Cancer cells acquire genetic anomalies that allow them to grow and proliferate unchecked.
Researchers have now found another difference between cancer cells and normal cells: the X chromosome, typically only inactivated in XX female cells, can be inactivated across different male-derived cancers.
This work was published on November 9 in the journal Cell Systems.
“To balance the expression of genes between the sexes, in normal development, one copy of the female X chromosome is inactivated at random across the human body. We wanted to know if this process that occurs in normal development goes awry in genetically unstable male or female cancer cells,” says senior author Srinivas Viswanathan, a cancer geneticist and medical oncologist at the Dana-Farber Cancer Institute.
By using publicly available datasets comprising of thousands of DNA samples from cancer patients around the world, the team of researchers stumbled upon the high expression of XIST—the gene responsible for shutting down gene expression on the X chromosome—in about 4% of the male cancer samples analysed.

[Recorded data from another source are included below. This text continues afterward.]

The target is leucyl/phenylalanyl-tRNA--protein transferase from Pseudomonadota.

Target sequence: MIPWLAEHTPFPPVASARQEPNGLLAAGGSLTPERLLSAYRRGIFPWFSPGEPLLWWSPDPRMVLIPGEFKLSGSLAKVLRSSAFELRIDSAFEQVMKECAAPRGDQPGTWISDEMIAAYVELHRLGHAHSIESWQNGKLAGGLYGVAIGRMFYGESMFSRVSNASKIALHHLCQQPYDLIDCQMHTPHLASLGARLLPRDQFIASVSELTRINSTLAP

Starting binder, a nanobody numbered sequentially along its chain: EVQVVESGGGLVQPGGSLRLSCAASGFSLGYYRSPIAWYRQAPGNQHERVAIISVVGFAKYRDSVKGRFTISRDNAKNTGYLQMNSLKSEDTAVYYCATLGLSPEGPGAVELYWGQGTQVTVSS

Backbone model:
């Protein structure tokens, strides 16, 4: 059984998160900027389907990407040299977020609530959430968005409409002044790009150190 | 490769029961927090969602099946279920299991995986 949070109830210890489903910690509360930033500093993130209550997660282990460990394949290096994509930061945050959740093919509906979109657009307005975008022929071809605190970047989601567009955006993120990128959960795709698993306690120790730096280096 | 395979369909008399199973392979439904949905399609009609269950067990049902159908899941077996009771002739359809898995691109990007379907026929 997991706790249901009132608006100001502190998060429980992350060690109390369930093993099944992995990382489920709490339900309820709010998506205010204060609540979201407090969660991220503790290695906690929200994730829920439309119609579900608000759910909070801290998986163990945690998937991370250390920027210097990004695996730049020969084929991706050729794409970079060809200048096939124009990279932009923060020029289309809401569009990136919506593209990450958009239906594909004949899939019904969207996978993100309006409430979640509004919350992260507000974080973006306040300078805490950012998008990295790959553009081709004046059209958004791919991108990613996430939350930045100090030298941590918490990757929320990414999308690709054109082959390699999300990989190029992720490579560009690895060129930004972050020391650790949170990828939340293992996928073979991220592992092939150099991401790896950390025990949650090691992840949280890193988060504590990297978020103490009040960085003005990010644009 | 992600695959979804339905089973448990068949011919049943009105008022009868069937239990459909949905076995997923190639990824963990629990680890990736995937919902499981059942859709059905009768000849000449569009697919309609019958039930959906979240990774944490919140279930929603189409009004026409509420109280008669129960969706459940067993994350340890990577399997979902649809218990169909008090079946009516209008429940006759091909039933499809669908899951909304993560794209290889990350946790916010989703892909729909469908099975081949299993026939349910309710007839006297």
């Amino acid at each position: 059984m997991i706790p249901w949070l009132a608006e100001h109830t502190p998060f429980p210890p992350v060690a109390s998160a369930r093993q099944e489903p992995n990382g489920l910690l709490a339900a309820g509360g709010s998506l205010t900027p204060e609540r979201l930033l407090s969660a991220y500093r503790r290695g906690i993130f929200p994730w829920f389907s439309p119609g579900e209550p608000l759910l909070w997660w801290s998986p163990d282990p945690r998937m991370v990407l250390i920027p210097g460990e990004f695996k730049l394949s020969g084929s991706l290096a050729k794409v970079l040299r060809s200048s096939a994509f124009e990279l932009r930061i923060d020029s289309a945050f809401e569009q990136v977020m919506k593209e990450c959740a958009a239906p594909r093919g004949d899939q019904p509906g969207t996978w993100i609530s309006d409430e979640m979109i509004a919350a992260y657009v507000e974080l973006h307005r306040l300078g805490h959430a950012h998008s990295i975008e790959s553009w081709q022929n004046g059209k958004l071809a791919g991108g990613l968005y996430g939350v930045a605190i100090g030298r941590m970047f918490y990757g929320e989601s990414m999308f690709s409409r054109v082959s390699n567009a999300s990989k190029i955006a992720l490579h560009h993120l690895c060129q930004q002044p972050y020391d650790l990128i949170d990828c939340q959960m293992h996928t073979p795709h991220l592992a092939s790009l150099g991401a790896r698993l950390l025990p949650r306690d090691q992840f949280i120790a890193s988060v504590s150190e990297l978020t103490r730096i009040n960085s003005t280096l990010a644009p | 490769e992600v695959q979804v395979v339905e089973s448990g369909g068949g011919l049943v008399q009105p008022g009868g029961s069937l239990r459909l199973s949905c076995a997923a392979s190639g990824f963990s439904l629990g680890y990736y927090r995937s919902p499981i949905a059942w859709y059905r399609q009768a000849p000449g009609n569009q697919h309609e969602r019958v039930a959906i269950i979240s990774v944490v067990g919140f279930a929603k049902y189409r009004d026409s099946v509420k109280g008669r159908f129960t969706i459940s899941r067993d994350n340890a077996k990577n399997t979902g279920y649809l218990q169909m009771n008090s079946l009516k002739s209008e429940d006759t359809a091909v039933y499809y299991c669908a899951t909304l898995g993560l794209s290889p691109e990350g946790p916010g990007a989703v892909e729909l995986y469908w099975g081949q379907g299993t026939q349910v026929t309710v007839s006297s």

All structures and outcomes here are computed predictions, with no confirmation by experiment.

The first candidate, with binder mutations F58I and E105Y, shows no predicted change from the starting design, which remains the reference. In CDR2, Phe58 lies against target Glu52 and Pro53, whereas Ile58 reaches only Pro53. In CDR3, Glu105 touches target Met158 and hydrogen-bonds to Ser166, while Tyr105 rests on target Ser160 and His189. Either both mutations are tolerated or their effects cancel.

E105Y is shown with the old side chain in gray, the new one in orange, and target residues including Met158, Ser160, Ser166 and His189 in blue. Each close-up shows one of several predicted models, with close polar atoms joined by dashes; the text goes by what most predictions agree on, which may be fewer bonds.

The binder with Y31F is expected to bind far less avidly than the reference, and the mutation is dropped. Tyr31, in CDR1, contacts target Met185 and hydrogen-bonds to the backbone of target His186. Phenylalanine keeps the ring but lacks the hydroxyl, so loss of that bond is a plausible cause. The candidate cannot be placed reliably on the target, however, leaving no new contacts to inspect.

While XIST may be expressed in very early development in all sexes, X inactivation is thought to be a female-specific process later in development.
It was previously shown that some female cancer cells may lose the ability to turn off one of the X chromosomes, leading to increased X-linked gene expression, but this ability of X inactivation had still only been studied primarily in female cells.
Within the 4% of anomalous male cancer samples identified, 74% were from reproductive cancers already shown to inactivate the X chromosome, but that left 26% of samples from other cancer types.
These included liver, brain, skin, heart, lung, and thyroid cancers.
“We were very surprised by this result since XIST is a transcript typically used to classify female cancers, and so we wanted to ensure that this was not merely a result of mis-annotation. Yet, we do in fact see that some male cancers of diverse subtypes activate XIST and display features of X inactivation,” says Viswanathan.
“We have to be aware of the caveats of working with these types of datasets. These samples have been in many people’s hands, and there is more room for human error,” said co-corresponding author Cheng-Zhong Zhang, cancer biologist at the Dana-Farber Cancer Institute. “This is the biggest source of uncertainty for us; we have to be creative in how we look at the data and find controls.”
One possible explanation for why this phenomenon is occurring is genetic instability.
Cancers often have multiple copies of chromosomes, and if two X chromosomes happen to be in one cell, then it may be necessary to inactivate one of them by activating XIST, regardless of whether that cell is in a female or male individual.
“Another possibility is there are some important genes on the X chromosome that, when silenced, enable the cancer to grow. We will investigate this in future studies,” says Viswanathan.
“In some ways, sex is the ultimate biomarker in that it subdivides the human population, but we often don’t think about how genetic differences between the sexes may inform cancer prognosis or response to therapy,” says Viswanathan.